Search the records that follow and extract every line containing the string "predictions".
---+---
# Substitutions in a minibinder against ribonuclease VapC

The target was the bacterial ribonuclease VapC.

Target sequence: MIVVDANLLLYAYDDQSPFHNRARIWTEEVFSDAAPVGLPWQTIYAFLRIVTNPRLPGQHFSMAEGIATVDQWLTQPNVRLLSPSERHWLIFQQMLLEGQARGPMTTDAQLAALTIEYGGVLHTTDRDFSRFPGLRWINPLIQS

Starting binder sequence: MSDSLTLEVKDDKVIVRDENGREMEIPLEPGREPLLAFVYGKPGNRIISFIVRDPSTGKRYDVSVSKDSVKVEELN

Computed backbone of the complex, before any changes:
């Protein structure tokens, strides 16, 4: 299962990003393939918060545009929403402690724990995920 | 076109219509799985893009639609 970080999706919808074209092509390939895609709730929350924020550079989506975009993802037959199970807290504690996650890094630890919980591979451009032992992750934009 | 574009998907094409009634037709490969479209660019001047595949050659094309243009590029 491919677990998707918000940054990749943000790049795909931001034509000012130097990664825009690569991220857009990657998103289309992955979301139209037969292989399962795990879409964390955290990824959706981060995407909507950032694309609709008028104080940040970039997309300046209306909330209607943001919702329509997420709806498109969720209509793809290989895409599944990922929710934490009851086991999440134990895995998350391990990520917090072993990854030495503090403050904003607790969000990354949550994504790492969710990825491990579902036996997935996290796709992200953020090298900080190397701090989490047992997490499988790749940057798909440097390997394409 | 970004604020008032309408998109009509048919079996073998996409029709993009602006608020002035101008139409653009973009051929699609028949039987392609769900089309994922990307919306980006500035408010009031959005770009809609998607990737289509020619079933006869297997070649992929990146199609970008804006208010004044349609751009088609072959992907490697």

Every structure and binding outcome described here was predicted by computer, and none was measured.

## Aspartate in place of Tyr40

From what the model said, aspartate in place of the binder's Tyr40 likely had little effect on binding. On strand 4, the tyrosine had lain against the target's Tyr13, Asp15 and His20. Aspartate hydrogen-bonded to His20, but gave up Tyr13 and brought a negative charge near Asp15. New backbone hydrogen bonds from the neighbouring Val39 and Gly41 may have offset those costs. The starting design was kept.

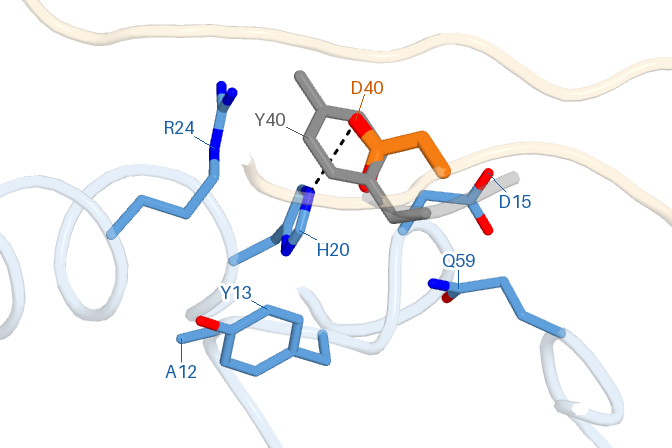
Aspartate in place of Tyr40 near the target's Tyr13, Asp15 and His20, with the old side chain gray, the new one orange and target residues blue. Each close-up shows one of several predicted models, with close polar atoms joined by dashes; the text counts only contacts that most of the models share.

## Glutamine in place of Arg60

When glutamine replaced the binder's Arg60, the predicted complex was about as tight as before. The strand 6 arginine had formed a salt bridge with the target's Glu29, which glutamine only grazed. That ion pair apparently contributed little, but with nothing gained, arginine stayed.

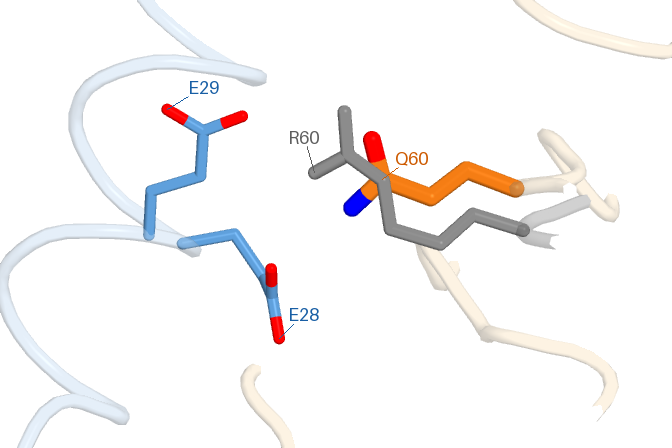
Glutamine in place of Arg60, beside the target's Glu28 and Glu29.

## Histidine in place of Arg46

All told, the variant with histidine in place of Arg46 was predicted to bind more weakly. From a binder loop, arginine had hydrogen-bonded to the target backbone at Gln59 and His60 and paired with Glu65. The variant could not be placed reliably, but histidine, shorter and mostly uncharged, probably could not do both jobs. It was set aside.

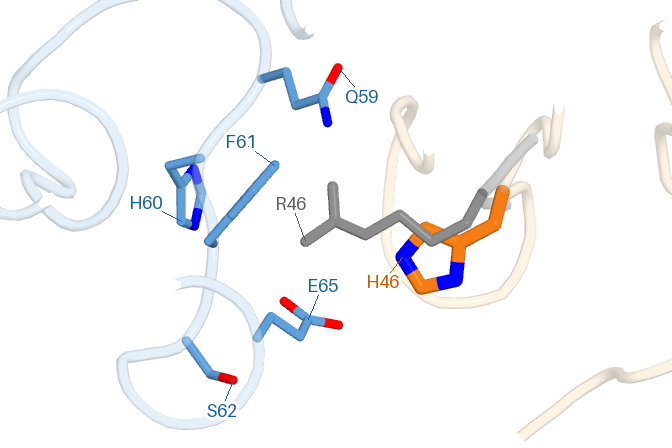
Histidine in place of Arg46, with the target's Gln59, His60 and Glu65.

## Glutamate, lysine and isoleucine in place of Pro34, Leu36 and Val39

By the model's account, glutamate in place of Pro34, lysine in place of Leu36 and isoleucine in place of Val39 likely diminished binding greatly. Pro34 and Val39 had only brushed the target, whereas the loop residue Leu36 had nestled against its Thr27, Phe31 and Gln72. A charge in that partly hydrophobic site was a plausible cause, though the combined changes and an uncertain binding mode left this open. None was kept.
---+---
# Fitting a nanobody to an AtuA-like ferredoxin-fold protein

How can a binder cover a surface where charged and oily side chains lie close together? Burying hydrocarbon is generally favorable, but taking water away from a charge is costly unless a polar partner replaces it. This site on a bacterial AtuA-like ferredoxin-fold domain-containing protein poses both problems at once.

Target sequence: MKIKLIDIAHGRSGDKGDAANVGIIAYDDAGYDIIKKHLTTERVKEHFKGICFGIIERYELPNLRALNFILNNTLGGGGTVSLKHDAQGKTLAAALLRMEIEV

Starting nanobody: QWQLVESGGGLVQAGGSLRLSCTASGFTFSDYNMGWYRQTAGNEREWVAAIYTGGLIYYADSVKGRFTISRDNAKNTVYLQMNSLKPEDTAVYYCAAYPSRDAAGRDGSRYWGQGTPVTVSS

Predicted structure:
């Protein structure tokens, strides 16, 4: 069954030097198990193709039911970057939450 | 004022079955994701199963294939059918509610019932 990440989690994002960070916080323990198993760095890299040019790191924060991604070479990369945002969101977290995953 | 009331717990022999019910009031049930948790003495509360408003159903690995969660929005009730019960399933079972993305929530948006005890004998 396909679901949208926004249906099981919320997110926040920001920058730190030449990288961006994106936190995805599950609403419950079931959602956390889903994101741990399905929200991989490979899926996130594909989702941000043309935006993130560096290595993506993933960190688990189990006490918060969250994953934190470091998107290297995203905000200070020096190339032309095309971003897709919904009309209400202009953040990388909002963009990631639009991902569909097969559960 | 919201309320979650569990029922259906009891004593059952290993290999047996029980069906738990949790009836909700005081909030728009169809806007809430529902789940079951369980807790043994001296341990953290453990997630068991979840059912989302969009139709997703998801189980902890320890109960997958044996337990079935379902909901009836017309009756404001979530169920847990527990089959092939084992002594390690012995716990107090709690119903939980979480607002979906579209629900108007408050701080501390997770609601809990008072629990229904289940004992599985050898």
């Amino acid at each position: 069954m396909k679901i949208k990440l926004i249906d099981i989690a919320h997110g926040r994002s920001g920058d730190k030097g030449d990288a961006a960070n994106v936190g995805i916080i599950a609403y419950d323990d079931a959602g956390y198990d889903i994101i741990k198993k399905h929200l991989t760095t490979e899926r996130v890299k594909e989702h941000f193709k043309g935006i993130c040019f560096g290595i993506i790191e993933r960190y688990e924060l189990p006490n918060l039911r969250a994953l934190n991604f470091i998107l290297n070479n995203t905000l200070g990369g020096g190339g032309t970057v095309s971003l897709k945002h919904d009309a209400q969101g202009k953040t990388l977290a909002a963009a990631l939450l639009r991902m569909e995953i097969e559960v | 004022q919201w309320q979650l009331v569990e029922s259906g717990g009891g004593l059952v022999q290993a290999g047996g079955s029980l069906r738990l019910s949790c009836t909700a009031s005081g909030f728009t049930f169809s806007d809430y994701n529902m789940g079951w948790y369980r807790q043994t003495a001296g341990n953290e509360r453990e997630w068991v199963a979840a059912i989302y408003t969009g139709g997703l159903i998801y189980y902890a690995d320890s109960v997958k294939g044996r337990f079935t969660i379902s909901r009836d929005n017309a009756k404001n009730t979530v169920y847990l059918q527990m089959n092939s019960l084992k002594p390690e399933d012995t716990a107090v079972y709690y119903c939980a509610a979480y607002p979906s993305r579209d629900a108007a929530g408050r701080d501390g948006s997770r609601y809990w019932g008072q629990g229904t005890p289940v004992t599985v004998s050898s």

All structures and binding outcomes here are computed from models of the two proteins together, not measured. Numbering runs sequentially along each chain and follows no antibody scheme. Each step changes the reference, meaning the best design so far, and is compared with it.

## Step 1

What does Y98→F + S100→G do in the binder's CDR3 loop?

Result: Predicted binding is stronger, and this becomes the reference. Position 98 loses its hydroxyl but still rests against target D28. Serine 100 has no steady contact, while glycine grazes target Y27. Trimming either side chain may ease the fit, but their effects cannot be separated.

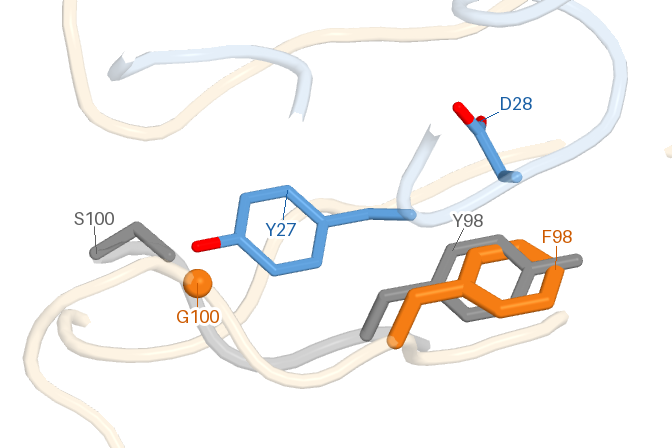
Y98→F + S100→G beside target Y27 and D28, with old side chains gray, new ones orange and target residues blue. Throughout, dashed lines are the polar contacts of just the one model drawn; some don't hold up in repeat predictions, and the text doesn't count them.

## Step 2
---+---
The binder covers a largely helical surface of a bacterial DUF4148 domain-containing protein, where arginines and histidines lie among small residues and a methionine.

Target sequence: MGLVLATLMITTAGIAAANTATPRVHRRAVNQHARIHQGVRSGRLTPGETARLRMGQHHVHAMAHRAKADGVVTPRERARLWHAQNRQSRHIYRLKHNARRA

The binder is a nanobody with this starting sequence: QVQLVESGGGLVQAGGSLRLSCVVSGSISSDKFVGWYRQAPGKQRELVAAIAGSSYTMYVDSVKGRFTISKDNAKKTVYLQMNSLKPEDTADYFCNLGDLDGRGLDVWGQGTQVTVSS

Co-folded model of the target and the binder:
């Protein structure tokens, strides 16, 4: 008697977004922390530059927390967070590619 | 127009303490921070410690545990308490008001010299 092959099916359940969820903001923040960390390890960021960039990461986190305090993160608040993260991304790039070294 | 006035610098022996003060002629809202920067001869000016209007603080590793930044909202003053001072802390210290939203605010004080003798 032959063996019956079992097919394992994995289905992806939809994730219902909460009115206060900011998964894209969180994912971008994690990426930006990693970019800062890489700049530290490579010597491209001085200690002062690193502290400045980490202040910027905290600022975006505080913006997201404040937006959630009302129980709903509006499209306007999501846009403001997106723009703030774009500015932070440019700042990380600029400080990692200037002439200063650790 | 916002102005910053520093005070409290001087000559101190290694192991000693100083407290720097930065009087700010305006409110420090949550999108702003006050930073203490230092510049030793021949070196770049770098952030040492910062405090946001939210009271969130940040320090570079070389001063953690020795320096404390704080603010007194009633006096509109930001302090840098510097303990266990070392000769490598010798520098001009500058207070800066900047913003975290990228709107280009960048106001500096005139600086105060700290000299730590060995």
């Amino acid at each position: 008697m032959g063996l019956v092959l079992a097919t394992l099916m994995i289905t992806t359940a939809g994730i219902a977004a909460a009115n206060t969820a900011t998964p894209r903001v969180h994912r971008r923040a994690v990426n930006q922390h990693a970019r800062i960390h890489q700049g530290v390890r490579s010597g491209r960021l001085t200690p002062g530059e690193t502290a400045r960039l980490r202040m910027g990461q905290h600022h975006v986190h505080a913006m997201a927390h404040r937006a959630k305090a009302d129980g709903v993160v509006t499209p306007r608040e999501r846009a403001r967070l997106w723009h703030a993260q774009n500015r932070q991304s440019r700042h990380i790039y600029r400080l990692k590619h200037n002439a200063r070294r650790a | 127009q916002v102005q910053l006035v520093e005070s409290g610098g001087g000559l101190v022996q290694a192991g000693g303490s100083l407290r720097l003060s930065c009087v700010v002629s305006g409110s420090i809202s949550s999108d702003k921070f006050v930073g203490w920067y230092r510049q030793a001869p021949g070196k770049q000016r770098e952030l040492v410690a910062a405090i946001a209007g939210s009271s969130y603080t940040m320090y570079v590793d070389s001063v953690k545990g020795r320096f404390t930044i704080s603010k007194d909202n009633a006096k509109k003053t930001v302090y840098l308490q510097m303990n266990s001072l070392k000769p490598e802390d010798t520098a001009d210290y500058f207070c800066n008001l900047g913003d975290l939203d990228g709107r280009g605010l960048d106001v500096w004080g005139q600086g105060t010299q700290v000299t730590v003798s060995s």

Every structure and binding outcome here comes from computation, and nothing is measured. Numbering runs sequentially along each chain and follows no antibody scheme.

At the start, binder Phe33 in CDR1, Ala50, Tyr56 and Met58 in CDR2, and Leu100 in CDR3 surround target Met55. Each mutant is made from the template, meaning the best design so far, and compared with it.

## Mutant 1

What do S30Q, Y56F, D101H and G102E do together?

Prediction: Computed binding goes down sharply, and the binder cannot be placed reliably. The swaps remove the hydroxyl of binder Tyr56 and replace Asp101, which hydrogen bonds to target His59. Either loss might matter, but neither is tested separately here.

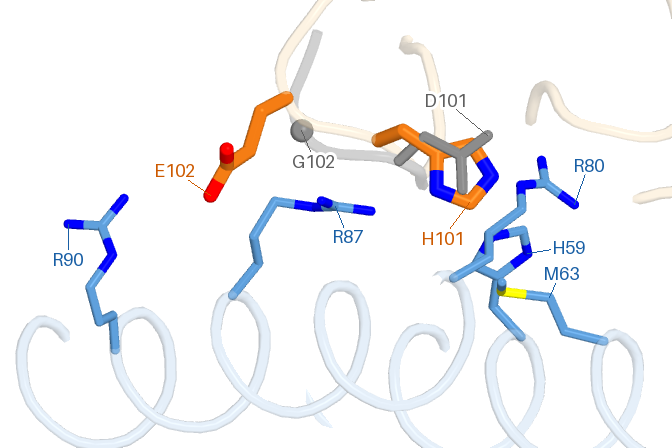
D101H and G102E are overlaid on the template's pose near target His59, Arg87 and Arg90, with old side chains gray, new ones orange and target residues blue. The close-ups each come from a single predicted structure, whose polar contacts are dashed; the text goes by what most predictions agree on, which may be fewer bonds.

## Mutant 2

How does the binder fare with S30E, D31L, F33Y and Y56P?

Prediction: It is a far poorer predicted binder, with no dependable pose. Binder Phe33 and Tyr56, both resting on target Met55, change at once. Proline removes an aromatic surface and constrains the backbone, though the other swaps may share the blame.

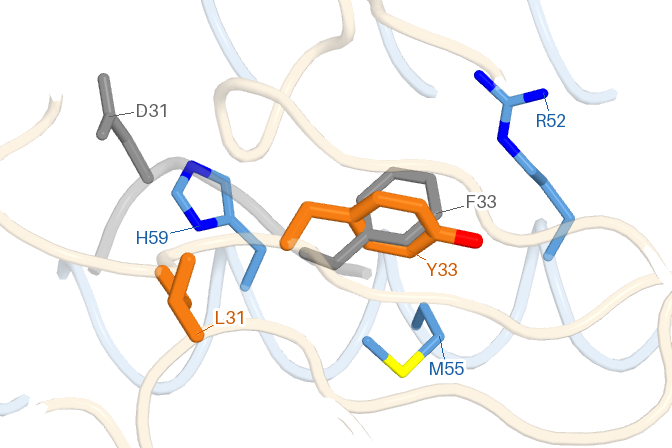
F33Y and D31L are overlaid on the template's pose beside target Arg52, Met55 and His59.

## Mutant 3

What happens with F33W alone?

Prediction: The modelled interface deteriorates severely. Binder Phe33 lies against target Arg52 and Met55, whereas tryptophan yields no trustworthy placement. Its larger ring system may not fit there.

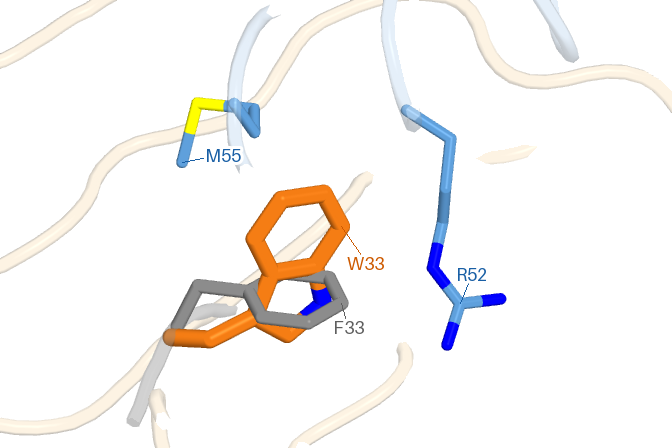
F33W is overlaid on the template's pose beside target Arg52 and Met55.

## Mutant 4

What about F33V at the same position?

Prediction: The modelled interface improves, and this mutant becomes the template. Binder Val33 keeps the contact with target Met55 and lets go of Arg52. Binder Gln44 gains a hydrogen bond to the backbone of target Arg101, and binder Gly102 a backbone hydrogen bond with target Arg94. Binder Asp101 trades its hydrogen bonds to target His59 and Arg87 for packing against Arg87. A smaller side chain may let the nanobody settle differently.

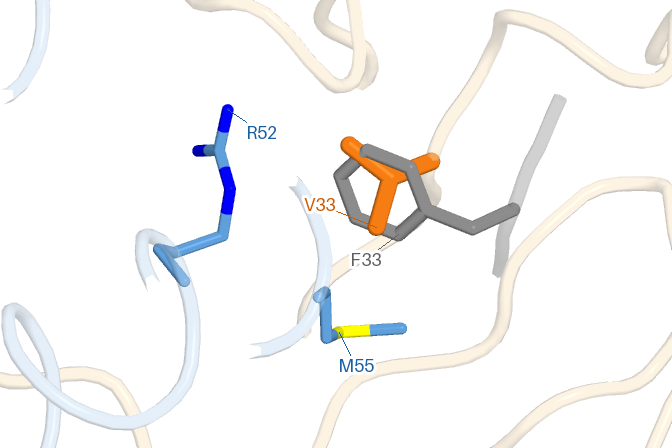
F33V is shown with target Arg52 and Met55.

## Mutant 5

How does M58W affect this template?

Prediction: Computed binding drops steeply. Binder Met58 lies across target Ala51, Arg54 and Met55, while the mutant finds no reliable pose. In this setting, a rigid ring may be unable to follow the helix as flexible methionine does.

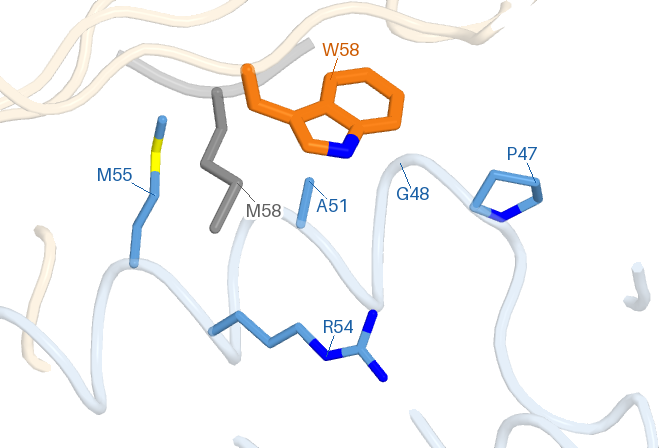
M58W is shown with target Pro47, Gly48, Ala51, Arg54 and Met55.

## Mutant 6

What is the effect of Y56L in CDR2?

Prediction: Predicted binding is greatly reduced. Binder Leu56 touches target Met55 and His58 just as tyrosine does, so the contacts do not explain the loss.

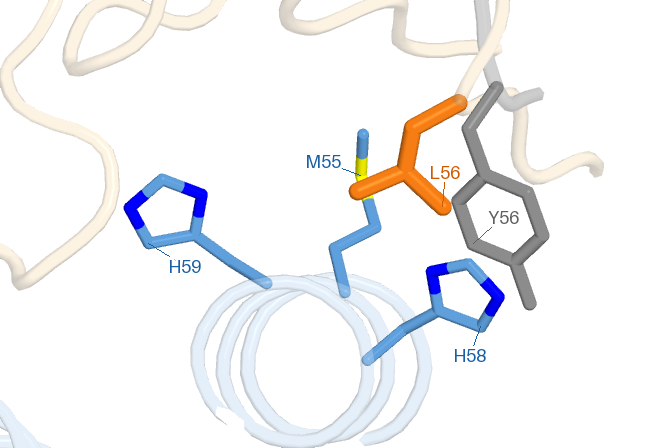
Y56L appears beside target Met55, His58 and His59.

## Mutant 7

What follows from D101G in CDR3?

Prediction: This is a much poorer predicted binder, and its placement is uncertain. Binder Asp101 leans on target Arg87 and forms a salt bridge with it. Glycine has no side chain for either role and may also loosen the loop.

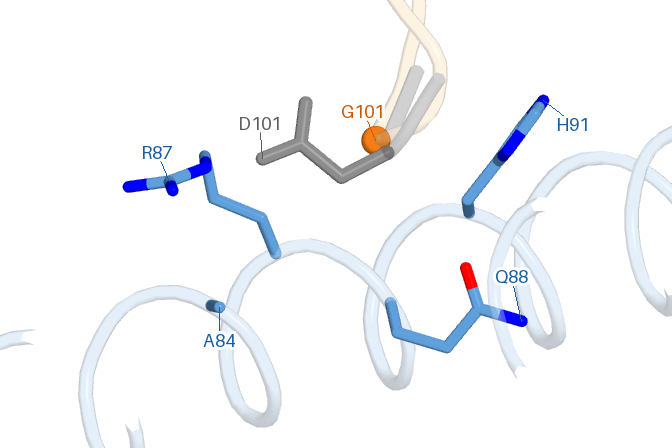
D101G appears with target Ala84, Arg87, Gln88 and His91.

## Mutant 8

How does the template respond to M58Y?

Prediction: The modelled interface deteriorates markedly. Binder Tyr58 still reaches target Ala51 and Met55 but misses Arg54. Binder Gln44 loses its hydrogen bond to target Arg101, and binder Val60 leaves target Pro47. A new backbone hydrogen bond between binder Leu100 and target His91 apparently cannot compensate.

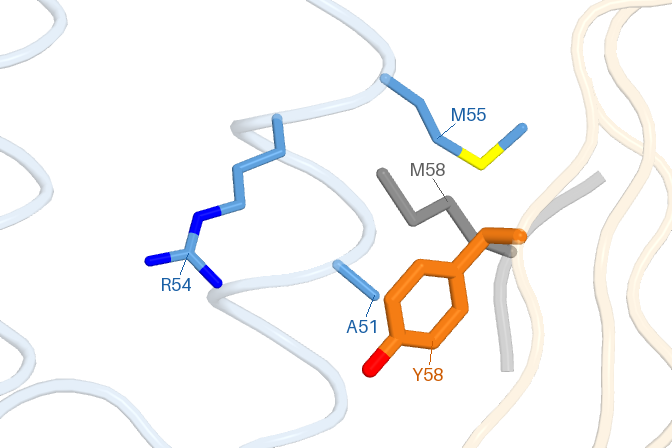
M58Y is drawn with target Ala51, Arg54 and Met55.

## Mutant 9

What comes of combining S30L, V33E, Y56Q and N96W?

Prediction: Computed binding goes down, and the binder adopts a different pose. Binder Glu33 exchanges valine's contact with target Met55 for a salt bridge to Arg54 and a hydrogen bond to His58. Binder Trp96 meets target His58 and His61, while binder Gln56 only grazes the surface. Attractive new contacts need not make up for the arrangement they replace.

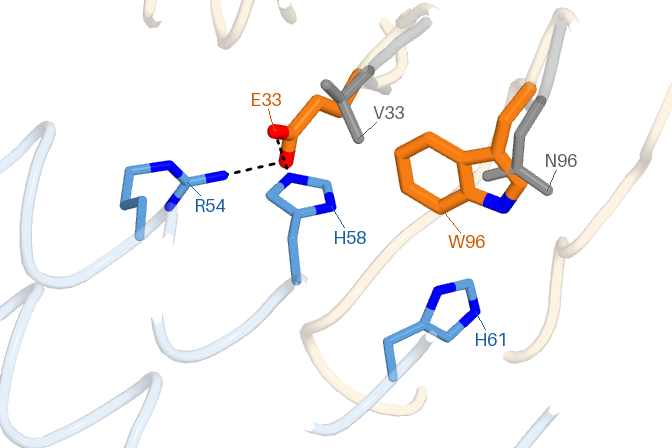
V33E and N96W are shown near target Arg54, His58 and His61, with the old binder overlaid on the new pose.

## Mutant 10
---+---
# [FINISHED TASK]
Y98→F + S100→G beside target Y27 and D28, with old side chains gray, new ones orange and target residues blue. Throughout, dashed lines are the polar contacts of just the one model drawn; some don't hold up in repeat predictions, and the text doesn't count them.
D101H and G102E are overlaid on the template's pose near target His59, Arg87 and Arg90, with old side chains gray, new ones orange and target residues blue. The close-ups each come from a single predicted structure, whose polar contacts are dashed; the text goes by what most predictions agree on, which may be fewer bonds.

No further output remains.